**PROBLEM STATEMENT**
Write out once more the lines running from the top of the entries below to the line with "This is the", both ends included.

[Dataset entries]

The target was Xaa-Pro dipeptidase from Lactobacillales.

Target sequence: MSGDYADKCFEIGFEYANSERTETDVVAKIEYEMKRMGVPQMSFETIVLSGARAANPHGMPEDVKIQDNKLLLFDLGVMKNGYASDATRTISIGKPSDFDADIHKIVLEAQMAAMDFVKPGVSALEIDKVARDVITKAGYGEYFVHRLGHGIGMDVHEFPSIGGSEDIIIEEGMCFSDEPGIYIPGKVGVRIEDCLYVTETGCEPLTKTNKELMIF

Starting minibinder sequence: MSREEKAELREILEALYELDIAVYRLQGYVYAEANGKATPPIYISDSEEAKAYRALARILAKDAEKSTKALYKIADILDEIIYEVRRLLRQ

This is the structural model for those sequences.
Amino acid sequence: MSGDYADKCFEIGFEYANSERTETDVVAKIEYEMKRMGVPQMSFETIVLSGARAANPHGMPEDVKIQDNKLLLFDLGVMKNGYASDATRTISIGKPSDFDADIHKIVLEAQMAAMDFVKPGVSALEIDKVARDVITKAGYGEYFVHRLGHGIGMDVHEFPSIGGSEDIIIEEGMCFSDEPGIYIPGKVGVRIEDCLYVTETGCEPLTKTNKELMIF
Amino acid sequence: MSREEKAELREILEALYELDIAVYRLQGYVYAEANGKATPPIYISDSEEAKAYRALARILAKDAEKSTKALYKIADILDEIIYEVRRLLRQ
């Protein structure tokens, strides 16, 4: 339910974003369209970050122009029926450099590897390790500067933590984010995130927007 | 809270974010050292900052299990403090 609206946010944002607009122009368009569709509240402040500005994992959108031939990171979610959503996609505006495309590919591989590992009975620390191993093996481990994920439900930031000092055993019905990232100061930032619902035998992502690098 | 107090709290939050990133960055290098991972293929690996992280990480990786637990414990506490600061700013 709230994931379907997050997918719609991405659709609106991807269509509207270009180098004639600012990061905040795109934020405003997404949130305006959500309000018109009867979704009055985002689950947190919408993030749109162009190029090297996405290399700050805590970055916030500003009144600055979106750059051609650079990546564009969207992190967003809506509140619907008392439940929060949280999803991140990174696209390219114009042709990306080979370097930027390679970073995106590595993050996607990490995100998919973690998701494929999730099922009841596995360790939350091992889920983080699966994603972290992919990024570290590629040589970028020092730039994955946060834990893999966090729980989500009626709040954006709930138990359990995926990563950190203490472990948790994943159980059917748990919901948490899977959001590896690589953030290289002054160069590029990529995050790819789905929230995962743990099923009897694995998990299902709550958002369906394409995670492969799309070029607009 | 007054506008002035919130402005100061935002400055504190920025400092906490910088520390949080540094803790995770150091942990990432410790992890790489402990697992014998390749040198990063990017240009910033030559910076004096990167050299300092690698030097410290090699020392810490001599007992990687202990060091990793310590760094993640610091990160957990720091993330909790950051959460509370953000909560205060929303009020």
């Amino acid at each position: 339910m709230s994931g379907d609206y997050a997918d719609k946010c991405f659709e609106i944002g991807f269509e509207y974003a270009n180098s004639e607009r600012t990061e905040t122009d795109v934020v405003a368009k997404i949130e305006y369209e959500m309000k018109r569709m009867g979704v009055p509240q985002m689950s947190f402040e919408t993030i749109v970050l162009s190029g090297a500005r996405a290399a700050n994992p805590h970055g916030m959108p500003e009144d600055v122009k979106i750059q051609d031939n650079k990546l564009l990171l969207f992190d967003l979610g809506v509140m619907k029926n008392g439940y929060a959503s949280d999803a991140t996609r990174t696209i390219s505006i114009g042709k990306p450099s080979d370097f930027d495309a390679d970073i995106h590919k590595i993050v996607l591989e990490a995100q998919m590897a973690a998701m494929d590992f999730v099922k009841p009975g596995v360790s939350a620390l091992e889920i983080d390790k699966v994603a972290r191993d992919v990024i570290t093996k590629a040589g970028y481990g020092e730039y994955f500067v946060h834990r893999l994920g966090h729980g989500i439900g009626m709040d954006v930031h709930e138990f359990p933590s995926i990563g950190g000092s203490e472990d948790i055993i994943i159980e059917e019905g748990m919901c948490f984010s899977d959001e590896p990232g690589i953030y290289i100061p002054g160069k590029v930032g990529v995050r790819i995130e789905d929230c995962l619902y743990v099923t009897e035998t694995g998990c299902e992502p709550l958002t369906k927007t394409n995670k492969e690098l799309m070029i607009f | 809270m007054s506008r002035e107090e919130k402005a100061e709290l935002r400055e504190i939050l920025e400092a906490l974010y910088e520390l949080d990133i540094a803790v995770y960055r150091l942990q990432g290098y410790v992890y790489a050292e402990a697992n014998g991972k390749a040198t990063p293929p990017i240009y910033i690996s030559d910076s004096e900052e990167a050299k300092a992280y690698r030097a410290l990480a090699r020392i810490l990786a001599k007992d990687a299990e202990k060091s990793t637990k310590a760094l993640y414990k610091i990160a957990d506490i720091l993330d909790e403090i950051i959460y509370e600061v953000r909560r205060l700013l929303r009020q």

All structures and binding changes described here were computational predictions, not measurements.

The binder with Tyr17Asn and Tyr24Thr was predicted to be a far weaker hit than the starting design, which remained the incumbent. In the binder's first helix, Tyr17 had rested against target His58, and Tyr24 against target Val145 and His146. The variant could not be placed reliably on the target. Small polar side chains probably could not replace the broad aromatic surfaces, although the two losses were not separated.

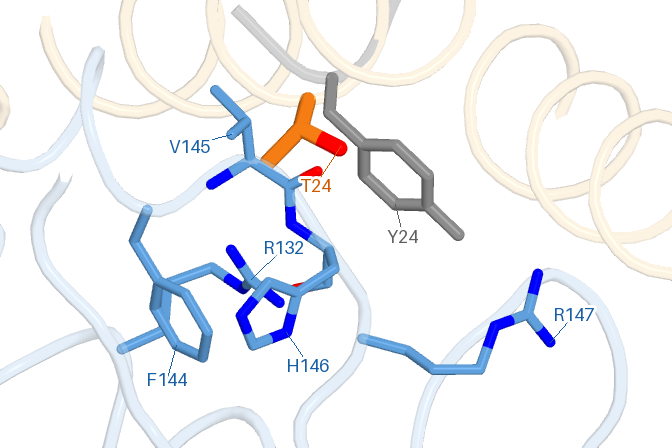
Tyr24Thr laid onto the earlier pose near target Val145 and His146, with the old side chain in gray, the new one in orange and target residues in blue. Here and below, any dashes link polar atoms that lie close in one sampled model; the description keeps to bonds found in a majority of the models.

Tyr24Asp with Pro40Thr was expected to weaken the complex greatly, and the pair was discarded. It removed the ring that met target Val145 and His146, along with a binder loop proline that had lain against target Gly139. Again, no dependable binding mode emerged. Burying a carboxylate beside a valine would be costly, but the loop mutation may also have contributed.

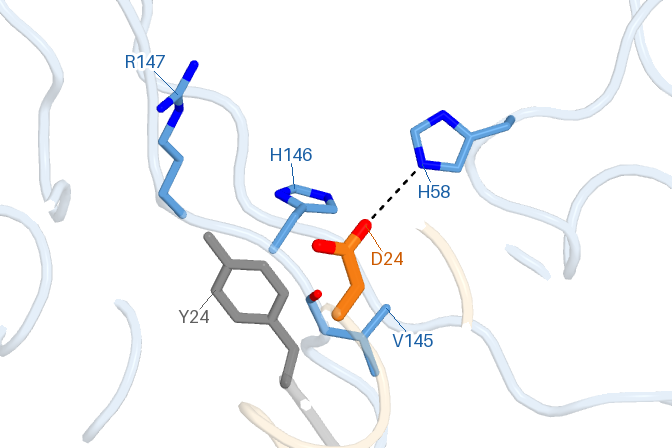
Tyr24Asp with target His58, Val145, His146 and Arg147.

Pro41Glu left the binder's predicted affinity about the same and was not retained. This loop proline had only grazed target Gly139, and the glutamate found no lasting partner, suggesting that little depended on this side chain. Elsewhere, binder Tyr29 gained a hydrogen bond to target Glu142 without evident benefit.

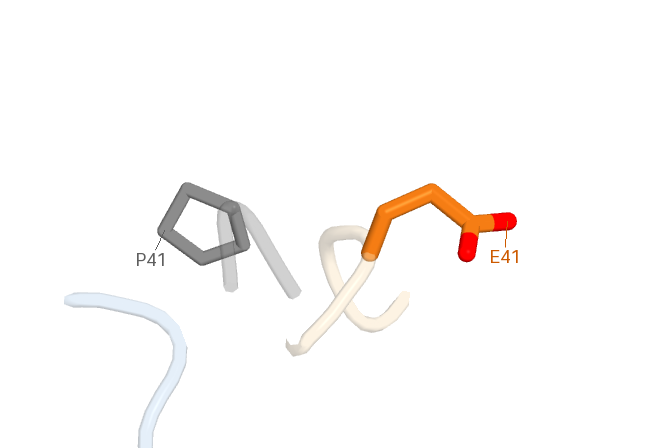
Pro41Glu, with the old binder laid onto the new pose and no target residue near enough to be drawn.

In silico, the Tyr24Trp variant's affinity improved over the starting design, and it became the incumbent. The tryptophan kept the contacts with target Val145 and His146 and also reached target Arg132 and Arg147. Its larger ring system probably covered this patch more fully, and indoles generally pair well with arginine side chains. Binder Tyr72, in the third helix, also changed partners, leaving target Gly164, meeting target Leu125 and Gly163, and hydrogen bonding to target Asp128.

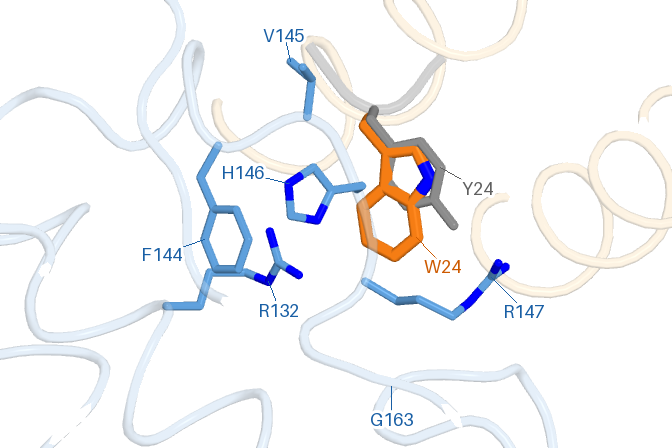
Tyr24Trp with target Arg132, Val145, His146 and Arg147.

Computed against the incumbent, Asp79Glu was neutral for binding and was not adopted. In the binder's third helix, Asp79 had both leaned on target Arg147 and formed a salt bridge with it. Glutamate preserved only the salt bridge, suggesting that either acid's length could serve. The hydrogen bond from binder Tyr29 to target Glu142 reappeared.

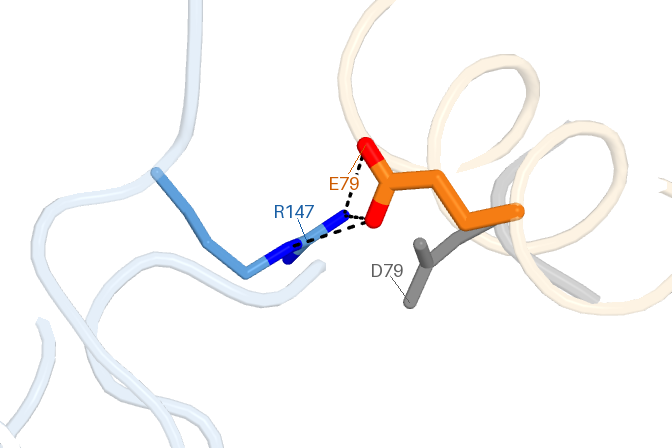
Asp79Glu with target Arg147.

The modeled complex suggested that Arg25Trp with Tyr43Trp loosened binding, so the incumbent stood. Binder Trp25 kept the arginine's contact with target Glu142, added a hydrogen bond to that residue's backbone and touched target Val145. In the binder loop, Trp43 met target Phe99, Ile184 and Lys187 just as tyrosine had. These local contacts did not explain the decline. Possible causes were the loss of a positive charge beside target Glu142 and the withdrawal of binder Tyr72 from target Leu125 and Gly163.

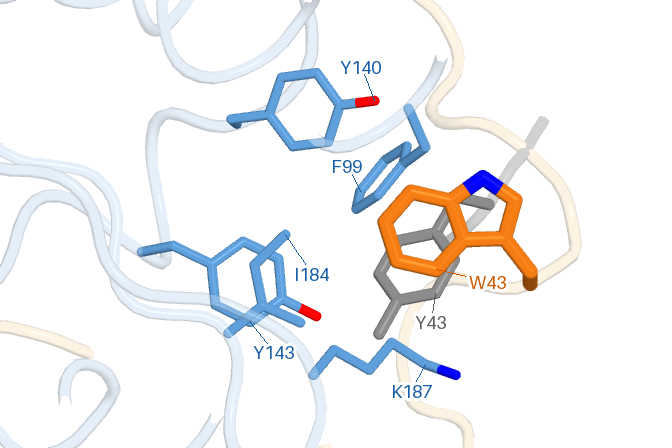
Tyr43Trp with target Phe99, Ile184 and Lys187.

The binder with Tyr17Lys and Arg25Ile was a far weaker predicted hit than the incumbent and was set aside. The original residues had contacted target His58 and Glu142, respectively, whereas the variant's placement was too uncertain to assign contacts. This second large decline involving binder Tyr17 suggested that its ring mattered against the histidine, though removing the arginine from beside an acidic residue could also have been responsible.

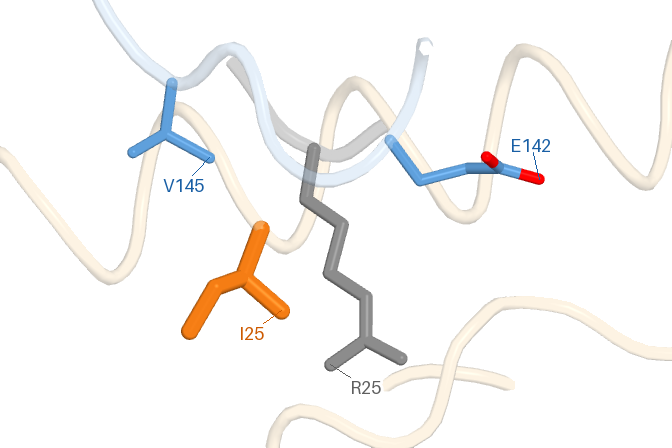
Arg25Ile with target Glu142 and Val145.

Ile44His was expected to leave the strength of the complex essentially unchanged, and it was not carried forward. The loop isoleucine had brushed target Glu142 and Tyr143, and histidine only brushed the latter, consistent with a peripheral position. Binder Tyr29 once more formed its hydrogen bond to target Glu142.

**REPLY**
The target was Xaa-Pro dipeptidase from Lactobacillales.

Target sequence: MSGDYADKCFEIGFEYANSERTETDVVAKIEYEMKRMGVPQMSFETIVLSGARAANPHGMPEDVKIQDNKLLLFDLGVMKNGYASDATRTISIGKPSDFDADIHKIVLEAQMAAMDFVKPGVSALEIDKVARDVITKAGYGEYFVHRLGHGIGMDVHEFPSIGGSEDIIIEEGMCFSDEPGIYIPGKVGVRIEDCLYVTETGCEPLTKTNKELMIF

Starting minibinder sequence: MSREEKAELREILEALYELDIAVYRLQGYVYAEANGKATPPIYISDSEEAKAYRALARILAKDAEKSTKALYKIADILDEIIYEVRRLLRQ

This is the structural model for those sequences.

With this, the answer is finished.